General guidelines for improving convergence

The following are general steps to take when addressing convergence issues:

• Ensure correct element normals and resolve any geometry problems.
• Ensure thermal couplings are correctly defined and not duplicated.
• Use Deactivation Set Advanced to deactivate sections of the model to identify problematic areas.
• Remove and re-add boundary conditions to identify issues.

Resolving Warning 6209

If you encounter WARNING 6209 during thermal analysis, the following steps may help resolve the issue.

1. Investigate elements: Check the elements mentioned in the warning. The model elements are in the INPF file and thermal solver created elements are in the <simulation/model name>-<solution/analysis name>_report.log file.
2. Improve convergence:
   • Add GPARAM 12 731 -1E36 Card 9 to the solution, if high variation in the conductance values due to the large variation in the material properties or when some conductances are considerably larger than the rest, matrix diagonal rescaling helps with the convergence. For models with PCB stacks, this parameter is particularly effective in aiding convergence.

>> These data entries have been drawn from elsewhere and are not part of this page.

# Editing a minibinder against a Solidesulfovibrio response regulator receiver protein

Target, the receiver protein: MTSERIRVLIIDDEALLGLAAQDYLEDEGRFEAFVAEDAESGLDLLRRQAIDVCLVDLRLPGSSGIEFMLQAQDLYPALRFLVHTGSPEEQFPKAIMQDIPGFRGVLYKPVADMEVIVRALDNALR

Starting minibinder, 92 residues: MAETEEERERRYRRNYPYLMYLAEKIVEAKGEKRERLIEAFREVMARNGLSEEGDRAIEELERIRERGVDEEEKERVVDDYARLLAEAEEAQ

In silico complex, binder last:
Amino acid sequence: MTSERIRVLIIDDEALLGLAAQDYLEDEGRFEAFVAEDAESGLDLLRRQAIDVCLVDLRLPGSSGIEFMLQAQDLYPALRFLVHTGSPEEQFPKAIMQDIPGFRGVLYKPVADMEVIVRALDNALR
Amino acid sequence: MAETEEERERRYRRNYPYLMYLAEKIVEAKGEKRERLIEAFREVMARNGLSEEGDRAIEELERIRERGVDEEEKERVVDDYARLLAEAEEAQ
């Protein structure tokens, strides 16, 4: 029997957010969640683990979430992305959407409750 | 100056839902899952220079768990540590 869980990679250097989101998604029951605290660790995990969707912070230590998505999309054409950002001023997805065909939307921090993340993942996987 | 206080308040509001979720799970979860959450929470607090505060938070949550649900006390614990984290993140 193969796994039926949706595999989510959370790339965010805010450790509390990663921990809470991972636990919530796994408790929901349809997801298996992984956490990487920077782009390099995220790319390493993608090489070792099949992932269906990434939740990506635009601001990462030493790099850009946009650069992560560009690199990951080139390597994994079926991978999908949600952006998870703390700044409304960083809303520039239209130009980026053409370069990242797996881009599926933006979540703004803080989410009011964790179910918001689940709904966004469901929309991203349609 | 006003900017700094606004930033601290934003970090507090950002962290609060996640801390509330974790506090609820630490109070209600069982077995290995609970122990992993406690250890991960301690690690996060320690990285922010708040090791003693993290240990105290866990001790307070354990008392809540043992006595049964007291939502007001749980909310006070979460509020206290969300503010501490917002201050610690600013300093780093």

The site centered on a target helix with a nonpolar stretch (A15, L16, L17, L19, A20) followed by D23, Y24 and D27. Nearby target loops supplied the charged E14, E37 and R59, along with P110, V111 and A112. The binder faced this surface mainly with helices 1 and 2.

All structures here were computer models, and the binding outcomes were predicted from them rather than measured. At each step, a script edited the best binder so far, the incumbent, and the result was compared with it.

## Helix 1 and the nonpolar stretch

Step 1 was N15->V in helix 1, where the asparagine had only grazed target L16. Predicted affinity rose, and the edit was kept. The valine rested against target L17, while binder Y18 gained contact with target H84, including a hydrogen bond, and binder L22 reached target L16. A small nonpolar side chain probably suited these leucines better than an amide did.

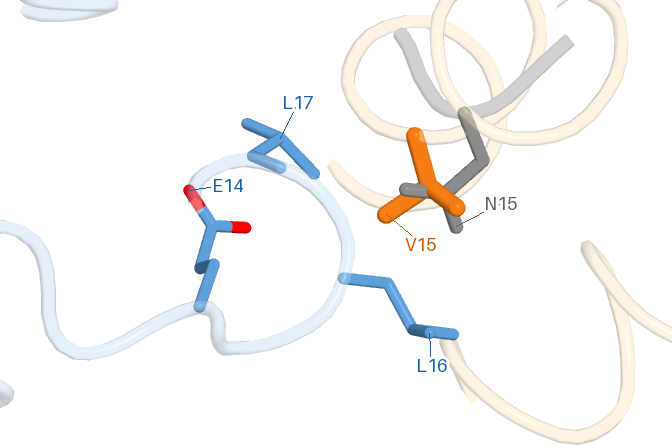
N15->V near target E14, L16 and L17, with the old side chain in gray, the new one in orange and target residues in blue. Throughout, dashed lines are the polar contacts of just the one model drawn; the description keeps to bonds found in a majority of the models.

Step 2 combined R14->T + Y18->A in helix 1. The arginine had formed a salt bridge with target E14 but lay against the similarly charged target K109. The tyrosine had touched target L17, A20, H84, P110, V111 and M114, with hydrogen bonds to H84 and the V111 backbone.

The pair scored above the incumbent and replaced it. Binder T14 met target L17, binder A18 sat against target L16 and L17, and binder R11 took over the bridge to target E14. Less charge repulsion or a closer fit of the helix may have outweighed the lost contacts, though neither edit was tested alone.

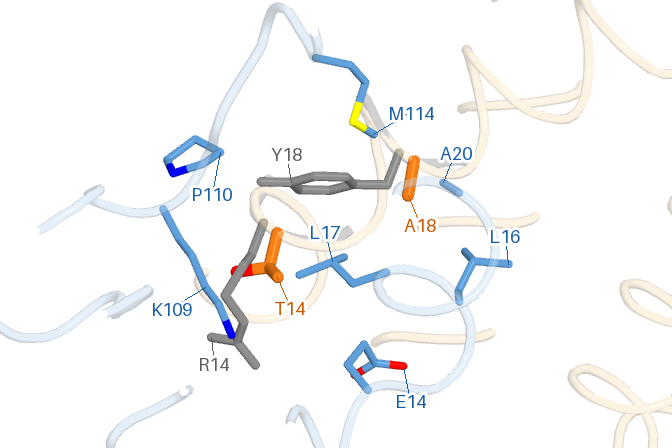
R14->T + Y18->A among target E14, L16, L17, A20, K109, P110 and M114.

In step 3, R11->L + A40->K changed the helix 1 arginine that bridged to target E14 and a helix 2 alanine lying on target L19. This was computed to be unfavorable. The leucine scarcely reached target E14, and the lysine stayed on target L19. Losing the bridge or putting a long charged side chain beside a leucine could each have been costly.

3. • Avoid using a Perfect Contact type thermal coupling and use a Thermal Coupling with a high Heat Transfer Coefficient of 1e⁵ or 1e⁶ W/m² C when defining a coupling representing perfect contact / zero resistance interface, where the mesh does not match.
   • Reduce the number of thermal elements if possible.
   • Verify values and units interred for the material proprieties, boundary conditions and solution settings.

Conjugate-Gradient solver non-convergence solutions

If you encounter the message indicating that the Conjugate - Gradient solver didn't converge, take the following steps.

• Avoid using a Perfect Contact type thermal coupling and use a Thermal Coupling with a high Heat Transfer Coefficient of 1e⁵ or 1e⁶ W/m² C when defining a coupling representing perfect contact / zero resistance interface, where the mesh does not match.
• Add GPARAM 12 731 -1E36 to the solution, if high variation in the conductance values due to the large variation in the material properties or when some conductances are considerably larger than the rest, matrix diagonal rescaling helps with the convergence. For models with PCB stacks, this parameter is particularly effective in aiding convergence.
• Start at a higher initial preconditioner matrix fill value. For example, if the log file shows that the solver converges later on with a fill value of 200, you can set it directly to this value. If increasing the matrix fill value does not improve convergence, you can increase the iteration limit to 500 or even 1000.

• Use the Ill Condition Filter advanced parameter (Catalog → Thermal Solver). It reduces the number of negative conductances created with the CG method, that helps convergence if there are a lot of 3D elements.

• Remesh the model if there is a poor element quality.

Resolving non-decreasing thermal temperature difference

For models where the thermal temperature difference doesn’t decrease:

• Reduce the relaxation factor, especially if the model contains many temperature-dependent properties.

Addressing invalid temperature distribution

If you have issues with accuracy of temperature distribution, for example problematic situations or spots in temperature for some particular elements, e.g. with low aspect ratios, which are caused by negative conductivities and capacitance distribution coefficients combined with high temperature gradients in certain directions:

• Select Element CG Method from the Element Discretization list and set the Solid Element Capacitance Distribution to At CGs. It lumps the capacitance and elemental heat load at the center of gravity (CG), not at the boundary elements, and creates conductances from CG to boundary elements.